#### What the task asks
Please retype the entries below exactly as they are written.

#### Available records
::::

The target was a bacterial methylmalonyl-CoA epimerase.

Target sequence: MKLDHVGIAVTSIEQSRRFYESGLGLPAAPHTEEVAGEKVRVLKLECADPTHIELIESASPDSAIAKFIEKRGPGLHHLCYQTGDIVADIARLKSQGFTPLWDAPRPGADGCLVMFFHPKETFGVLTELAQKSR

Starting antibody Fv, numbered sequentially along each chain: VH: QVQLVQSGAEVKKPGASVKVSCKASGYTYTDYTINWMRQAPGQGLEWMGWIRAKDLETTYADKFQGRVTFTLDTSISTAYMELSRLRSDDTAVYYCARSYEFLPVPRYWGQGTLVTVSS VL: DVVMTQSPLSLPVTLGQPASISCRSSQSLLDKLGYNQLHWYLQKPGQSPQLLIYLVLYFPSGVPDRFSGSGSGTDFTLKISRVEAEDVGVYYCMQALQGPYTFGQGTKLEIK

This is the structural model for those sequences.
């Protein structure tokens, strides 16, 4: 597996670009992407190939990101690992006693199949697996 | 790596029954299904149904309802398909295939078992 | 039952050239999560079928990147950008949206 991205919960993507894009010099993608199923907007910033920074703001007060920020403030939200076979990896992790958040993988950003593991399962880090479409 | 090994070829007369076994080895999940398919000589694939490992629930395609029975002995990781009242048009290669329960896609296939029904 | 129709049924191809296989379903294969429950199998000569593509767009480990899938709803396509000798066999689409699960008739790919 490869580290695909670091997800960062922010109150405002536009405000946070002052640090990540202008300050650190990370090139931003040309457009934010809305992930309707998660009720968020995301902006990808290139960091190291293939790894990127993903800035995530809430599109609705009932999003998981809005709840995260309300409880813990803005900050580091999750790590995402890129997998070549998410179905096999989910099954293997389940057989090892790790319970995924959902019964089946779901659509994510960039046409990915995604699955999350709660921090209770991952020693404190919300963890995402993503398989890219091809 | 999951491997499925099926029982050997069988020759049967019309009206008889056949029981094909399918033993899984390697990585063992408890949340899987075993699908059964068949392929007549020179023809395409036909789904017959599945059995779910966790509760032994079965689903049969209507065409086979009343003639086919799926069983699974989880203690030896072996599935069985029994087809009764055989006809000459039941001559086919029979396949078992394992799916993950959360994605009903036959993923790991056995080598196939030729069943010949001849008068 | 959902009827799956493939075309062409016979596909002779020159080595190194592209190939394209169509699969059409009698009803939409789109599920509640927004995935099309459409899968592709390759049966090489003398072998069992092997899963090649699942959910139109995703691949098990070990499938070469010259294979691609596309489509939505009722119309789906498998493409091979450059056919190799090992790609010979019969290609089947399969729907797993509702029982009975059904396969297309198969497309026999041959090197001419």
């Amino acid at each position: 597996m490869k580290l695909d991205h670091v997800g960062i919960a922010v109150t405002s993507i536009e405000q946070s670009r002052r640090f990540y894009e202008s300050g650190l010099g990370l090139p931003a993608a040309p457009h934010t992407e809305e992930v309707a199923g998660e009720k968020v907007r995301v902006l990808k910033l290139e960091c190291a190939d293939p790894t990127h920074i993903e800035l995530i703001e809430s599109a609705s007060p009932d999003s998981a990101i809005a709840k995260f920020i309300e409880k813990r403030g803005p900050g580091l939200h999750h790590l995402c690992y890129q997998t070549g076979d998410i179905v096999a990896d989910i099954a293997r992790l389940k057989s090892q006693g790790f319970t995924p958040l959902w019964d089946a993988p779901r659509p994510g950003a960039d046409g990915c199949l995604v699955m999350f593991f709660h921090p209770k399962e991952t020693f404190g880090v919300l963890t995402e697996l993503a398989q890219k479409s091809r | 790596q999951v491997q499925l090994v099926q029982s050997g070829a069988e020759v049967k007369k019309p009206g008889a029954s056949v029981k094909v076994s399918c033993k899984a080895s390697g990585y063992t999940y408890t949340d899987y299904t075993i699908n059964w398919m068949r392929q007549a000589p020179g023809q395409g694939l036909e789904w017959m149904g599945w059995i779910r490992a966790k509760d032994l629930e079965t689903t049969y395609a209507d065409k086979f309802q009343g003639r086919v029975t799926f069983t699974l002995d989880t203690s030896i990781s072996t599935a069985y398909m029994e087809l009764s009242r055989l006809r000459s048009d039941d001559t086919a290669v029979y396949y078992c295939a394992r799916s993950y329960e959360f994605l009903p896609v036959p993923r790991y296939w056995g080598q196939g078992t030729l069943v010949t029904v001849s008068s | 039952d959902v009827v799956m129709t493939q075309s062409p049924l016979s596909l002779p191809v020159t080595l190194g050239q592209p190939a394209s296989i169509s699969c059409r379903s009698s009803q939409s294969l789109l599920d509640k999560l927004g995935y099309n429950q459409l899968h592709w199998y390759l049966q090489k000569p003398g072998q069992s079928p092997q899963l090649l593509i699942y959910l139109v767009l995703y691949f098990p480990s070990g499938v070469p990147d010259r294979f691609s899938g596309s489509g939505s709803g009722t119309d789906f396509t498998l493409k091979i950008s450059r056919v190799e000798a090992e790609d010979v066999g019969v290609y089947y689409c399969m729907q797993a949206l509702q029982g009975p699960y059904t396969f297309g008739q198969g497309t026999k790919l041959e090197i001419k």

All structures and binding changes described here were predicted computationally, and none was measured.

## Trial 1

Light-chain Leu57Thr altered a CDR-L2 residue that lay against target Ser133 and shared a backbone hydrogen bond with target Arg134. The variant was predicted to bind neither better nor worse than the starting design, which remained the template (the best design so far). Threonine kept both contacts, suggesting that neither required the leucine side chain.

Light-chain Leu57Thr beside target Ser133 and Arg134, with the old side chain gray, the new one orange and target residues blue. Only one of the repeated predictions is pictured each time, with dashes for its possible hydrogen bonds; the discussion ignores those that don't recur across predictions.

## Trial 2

::::

#### Expected answer
The target was a bacterial methylmalonyl-CoA epimerase.

Target sequence: MKLDHVGIAVTSIEQSRRFYESGLGLPAAPHTEEVAGEKVRVLKLECADPTHIELIESASPDSAIAKFIEKRGPGLHHLCYQTGDIVADIARLKSQGFTPLWDAPRPGADGCLVMFFHPKETFGVLTELAQKSR

Starting antibody Fv, numbered sequentially along each chain: VH: QVQLVQSGAEVKKPGASVKVSCKASGYTYTDYTINWMRQAPGQGLEWMGWIRAKDLETTYADKFQGRVTFTLDTSISTAYMELSRLRSDDTAVYYCARSYEFLPVPRYWGQGTLVTVSS VL: DVVMTQSPLSLPVTLGQPASISCRSSQSLLDKLGYNQLHWYLQKPGQSPQLLIYLVLYFPSGVPDRFSGSGSGTDFTLKISRVEAEDVGVYYCMQALQGPYTFGQGTKLEIK

This is the structural model for those sequences.
């Protein structure tokens, strides 16, 4: 597996670009992407190939990101690992006693199949697996 | 790596029954299904149904309802398909295939078992 | 039952050239999560079928990147950008949206 991205919960993507894009010099993608199923907007910033920074703001007060920020403030939200076979990896992790958040993988950003593991399962880090479409 | 090994070829007369076994080895999940398919000589694939490992629930395609029975002995990781009242048009290669329960896609296939029904 | 129709049924191809296989379903294969429950199998000569593509767009480990899938709803396509000798066999689409699960008739790919 490869580290695909670091997800960062922010109150405002536009405000946070002052640090990540202008300050650190990370090139931003040309457009934010809305992930309707998660009720968020995301902006990808290139960091190291293939790894990127993903800035995530809430599109609705009932999003998981809005709840995260309300409880813990803005900050580091999750790590995402890129997998070549998410179905096999989910099954293997389940057989090892790790319970995924959902019964089946779901659509994510960039046409990915995604699955999350709660921090209770991952020693404190919300963890995402993503398989890219091809 | 999951491997499925099926029982050997069988020759049967019309009206008889056949029981094909399918033993899984390697990585063992408890949340899987075993699908059964068949392929007549020179023809395409036909789904017959599945059995779910966790509760032994079965689903049969209507065409086979009343003639086919799926069983699974989880203690030896072996599935069985029994087809009764055989006809000459039941001559086919029979396949078992394992799916993950959360994605009903036959993923790991056995080598196939030729069943010949001849008068 | 959902009827799956493939075309062409016979596909002779020159080595190194592209190939394209169509699969059409009698009803939409789109599920509640927004995935099309459409899968592709390759049966090489003398072998069992092997899963090649699942959910139109995703691949098990070990499938070469010259294979691609596309489509939505009722119309789906498998493409091979450059056919190799090992790609010979019969290609089947399969729907797993509702029982009975059904396969297309198969497309026999041959090197001419």
């Amino acid at each position: 597996m490869k580290l695909d991205h670091v997800g960062i919960a922010v109150t405002s993507i536009e405000q946070s670009r002052r640090f990540y894009e202008s300050g650190l010099g990370l090139p931003a993608a040309p457009h934010t992407e809305e992930v309707a199923g998660e009720k968020v907007r995301v902006l990808k910033l290139e960091c190291a190939d293939p790894t990127h920074i993903e800035l995530i703001e809430s599109a609705s007060p009932d999003s998981a990101i809005a709840k995260f920020i309300e409880k813990r403030g803005p900050g580091l939200h999750h790590l995402c690992y890129q997998t070549g076979d998410i179905v096999a990896d989910i099954a293997r992790l389940k057989s090892q006693g790790f319970t995924p958040l959902w019964d089946a993988p779901r659509p994510g950003a960039d046409g990915c199949l995604v699955m999350f593991f709660h921090p209770k399962e991952t020693f404190g880090v919300l963890t995402e697996l993503a398989q890219k479409s091809r | 790596q999951v491997q499925l090994v099926q029982s050997g070829a069988e020759v049967k007369k019309p009206g008889a029954s056949v029981k094909v076994s399918c033993k899984a080895s390697g990585y063992t999940y408890t949340d899987y299904t075993i699908n059964w398919m068949r392929q007549a000589p020179g023809q395409g694939l036909e789904w017959m149904g599945w059995i779910r490992a966790k509760d032994l629930e079965t689903t049969y395609a209507d065409k086979f309802q009343g003639r086919v029975t799926f069983t699974l002995d989880t203690s030896i990781s072996t599935a069985y398909m029994e087809l009764s009242r055989l006809r000459s048009d039941d001559t086919a290669v029979y396949y078992c295939a394992r799916s993950y329960e959360f994605l009903p896609v036959p993923r790991y296939w056995g080598q196939g078992t030729l069943v010949t029904v001849s008068s | 039952d959902v009827v799956m129709t493939q075309s062409p049924l016979s596909l002779p191809v020159t080595l190194g050239q592209p190939a394209s296989i169509s699969c059409r379903s009698s009803q939409s294969l789109l599920d509640k999560l927004g995935y099309n429950q459409l899968h592709w199998y390759l049966q090489k000569p003398g072998q069992s079928p092997q899963l090649l593509i699942y959910l139109v767009l995703y691949f098990p480990s070990g499938v070469p990147d010259r294979f691609s899938g596309s489509g939505s709803g009722t119309d789906f396509t498998l493409k091979i950008s450059r056919v190799e000798a090992e790609d010979v066999g019969v290609y089947y689409c399969m729907q797993a949206l509702q029982g009975p699960y059904t396969f297309g008739q198969g497309t026999k790919l041959e090197i001419k």

All structures and binding changes described here were predicted computationally, and none was measured.

## Trial 1

Light-chain Leu57Thr altered a CDR-L2 residue that lay against target Ser133 and shared a backbone hydrogen bond with target Arg134. The variant was predicted to bind neither better nor worse than the starting design, which remained the template (the best design so far). Threonine kept both contacts, suggesting that neither required the leucine side chain.

Light-chain Leu57Thr beside target Ser133 and Arg134, with the old side chain gray, the new one orange and target residues blue. Only one of the repeated predictions is pictured each time, with dashes for its possible hydrogen bonds; the discussion ignores those that don't recur across predictions.

## Trial 2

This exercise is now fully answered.